The answer is a stretch of the material below, returned exactly: the line containing "Analyst: The structures", the line containing "Analyst: A far", and all lines between.

--------------------------------------------------

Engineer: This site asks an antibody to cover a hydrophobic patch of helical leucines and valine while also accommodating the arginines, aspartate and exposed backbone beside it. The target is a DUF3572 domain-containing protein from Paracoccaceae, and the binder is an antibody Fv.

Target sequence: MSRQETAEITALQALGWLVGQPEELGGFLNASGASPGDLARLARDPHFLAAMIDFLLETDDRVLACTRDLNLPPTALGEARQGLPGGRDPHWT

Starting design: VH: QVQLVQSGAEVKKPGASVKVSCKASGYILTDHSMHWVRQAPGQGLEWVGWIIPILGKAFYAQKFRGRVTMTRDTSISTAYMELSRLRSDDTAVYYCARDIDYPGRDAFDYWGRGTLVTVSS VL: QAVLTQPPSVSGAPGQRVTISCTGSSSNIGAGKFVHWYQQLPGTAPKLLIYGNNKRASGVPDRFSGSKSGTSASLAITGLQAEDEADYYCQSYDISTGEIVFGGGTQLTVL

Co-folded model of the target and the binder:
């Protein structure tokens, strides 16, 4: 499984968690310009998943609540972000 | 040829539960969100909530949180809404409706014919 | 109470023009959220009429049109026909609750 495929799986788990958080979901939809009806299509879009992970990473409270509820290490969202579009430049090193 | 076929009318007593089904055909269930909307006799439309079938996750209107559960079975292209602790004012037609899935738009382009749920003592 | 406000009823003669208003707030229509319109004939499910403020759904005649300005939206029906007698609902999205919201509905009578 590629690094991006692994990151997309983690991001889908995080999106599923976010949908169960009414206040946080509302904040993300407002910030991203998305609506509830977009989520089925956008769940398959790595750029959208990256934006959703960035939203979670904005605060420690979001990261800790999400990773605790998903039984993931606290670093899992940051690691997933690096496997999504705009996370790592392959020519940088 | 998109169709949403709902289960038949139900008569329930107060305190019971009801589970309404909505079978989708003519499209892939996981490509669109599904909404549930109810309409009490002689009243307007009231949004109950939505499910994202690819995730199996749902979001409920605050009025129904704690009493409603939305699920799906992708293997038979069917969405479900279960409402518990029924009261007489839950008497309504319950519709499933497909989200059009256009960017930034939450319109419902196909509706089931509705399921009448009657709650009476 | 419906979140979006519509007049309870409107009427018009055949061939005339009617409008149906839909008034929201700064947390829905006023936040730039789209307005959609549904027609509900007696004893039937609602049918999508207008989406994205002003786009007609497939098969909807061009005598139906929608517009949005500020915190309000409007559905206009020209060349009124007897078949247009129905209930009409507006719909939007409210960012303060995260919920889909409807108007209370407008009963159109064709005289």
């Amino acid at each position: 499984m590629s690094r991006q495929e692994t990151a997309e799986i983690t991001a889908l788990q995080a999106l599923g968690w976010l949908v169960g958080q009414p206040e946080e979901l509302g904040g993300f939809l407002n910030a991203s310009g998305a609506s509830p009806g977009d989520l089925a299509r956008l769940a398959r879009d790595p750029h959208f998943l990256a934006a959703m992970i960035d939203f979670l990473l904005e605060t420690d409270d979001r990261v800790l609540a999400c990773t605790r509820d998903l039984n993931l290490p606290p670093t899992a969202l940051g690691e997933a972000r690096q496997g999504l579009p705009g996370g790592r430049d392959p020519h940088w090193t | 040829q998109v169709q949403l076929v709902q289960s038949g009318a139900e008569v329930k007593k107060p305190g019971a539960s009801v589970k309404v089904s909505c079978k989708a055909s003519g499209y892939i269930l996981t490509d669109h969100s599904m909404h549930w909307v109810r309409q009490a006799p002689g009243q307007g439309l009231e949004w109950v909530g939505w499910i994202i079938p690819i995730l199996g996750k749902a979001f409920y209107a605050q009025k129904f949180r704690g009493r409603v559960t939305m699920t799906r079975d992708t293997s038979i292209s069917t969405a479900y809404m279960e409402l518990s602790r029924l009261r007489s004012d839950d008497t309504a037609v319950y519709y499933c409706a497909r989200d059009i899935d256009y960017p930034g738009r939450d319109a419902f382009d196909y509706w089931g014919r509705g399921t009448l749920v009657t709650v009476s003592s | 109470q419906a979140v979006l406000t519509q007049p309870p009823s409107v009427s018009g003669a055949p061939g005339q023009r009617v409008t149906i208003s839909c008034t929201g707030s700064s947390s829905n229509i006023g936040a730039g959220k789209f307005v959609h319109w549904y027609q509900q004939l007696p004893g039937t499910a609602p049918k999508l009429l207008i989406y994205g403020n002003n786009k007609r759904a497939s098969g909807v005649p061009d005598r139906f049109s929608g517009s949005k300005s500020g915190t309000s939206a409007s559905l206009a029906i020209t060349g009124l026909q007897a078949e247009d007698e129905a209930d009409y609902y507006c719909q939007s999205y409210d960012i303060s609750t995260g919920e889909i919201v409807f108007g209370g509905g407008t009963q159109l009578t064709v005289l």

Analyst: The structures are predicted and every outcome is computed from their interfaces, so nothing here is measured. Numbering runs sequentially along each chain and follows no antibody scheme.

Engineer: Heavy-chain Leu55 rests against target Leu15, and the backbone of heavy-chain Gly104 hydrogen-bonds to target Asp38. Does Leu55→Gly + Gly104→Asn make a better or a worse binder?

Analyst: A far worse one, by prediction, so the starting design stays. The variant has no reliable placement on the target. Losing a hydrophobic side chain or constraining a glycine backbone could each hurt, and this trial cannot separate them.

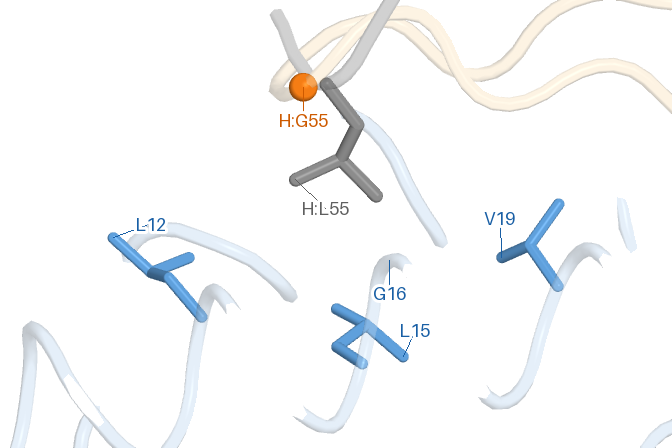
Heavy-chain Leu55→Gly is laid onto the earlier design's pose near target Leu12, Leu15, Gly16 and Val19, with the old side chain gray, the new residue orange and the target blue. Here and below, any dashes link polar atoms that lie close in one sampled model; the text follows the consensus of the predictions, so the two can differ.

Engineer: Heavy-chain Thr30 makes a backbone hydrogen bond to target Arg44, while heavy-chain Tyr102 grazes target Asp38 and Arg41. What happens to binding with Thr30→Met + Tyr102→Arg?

--------------------------------------------------

- **Solution to this problem**
Analyst: The structures are predicted and every outcome is computed from their interfaces, so nothing here is measured. Numbering runs sequentially along each chain and follows no antibody scheme.

Engineer: Heavy-chain Leu55 rests against target Leu15, and the backbone of heavy-chain Gly104 hydrogen-bonds to target Asp38. Does Leu55→Gly + Gly104→Asn make a better or a worse binder?

Analyst: A far worse one, by prediction, so the starting design stays. The variant has no reliable placement on the target. Losing a hydrophobic side chain or constraining a glycine backbone could each hurt, and this trial cannot separate them.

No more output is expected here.